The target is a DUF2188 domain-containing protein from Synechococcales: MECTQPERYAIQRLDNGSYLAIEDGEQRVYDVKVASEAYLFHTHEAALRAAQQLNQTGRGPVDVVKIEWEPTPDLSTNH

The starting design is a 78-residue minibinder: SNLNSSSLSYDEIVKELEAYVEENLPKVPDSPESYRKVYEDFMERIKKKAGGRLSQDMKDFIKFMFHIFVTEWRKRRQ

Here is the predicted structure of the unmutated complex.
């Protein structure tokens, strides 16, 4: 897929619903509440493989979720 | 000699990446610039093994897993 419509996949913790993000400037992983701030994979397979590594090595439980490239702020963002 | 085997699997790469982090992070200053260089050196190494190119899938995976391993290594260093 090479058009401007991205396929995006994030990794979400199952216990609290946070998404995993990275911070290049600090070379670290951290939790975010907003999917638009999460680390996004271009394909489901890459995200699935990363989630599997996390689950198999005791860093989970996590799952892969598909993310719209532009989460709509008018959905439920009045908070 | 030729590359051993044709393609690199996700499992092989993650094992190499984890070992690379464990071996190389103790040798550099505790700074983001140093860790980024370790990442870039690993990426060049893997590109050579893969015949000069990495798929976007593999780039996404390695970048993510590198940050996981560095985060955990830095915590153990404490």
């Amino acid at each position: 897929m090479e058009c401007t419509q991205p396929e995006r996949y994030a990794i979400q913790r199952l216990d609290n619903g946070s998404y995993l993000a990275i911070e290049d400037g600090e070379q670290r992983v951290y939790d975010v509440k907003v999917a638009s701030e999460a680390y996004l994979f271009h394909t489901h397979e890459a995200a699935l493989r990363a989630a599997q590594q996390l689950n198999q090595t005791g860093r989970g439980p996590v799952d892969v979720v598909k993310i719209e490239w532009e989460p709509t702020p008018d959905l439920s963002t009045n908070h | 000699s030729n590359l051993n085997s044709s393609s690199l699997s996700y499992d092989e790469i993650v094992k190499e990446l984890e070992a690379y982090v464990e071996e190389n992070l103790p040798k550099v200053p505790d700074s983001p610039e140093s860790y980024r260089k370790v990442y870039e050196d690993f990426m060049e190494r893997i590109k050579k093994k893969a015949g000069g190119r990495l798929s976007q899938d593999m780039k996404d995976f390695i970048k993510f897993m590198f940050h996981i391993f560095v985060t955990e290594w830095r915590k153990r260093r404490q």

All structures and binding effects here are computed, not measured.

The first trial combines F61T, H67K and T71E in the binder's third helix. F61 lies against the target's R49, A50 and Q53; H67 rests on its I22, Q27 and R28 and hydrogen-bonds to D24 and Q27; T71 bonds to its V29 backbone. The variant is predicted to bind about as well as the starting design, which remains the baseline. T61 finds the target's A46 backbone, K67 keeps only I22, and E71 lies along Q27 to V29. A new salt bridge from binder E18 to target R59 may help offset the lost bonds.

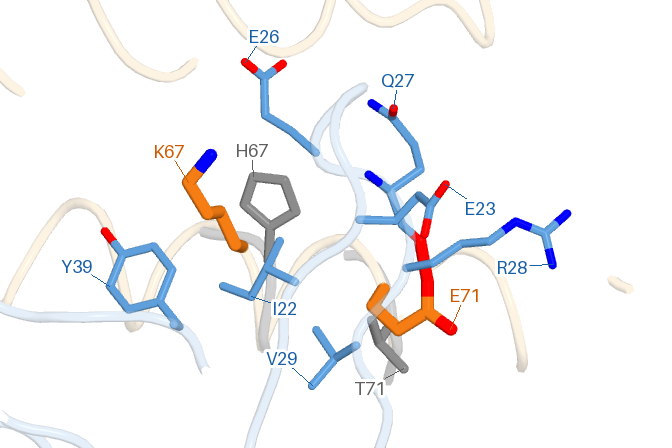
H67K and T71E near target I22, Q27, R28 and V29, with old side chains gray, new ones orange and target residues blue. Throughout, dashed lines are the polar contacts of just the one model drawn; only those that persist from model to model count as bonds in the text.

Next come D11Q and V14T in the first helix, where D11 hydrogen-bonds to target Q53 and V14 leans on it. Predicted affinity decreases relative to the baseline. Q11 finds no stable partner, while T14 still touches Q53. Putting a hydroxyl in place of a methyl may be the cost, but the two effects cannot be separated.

_Task brief_
From the entries, copy every line in which the word "effects" occurs.

_The answer_
All structures and binding effects here are computed, not measured.
Next come D11Q and V14T in the first helix, where D11 hydrogen-bonds to target Q53 and V14 leans on it. Predicted affinity decreases relative to the baseline. Q11 finds no stable partner, while T14 still touches Q53. Putting a hydroxyl in place of a methyl may be the cost, but the two effects cannot be separated.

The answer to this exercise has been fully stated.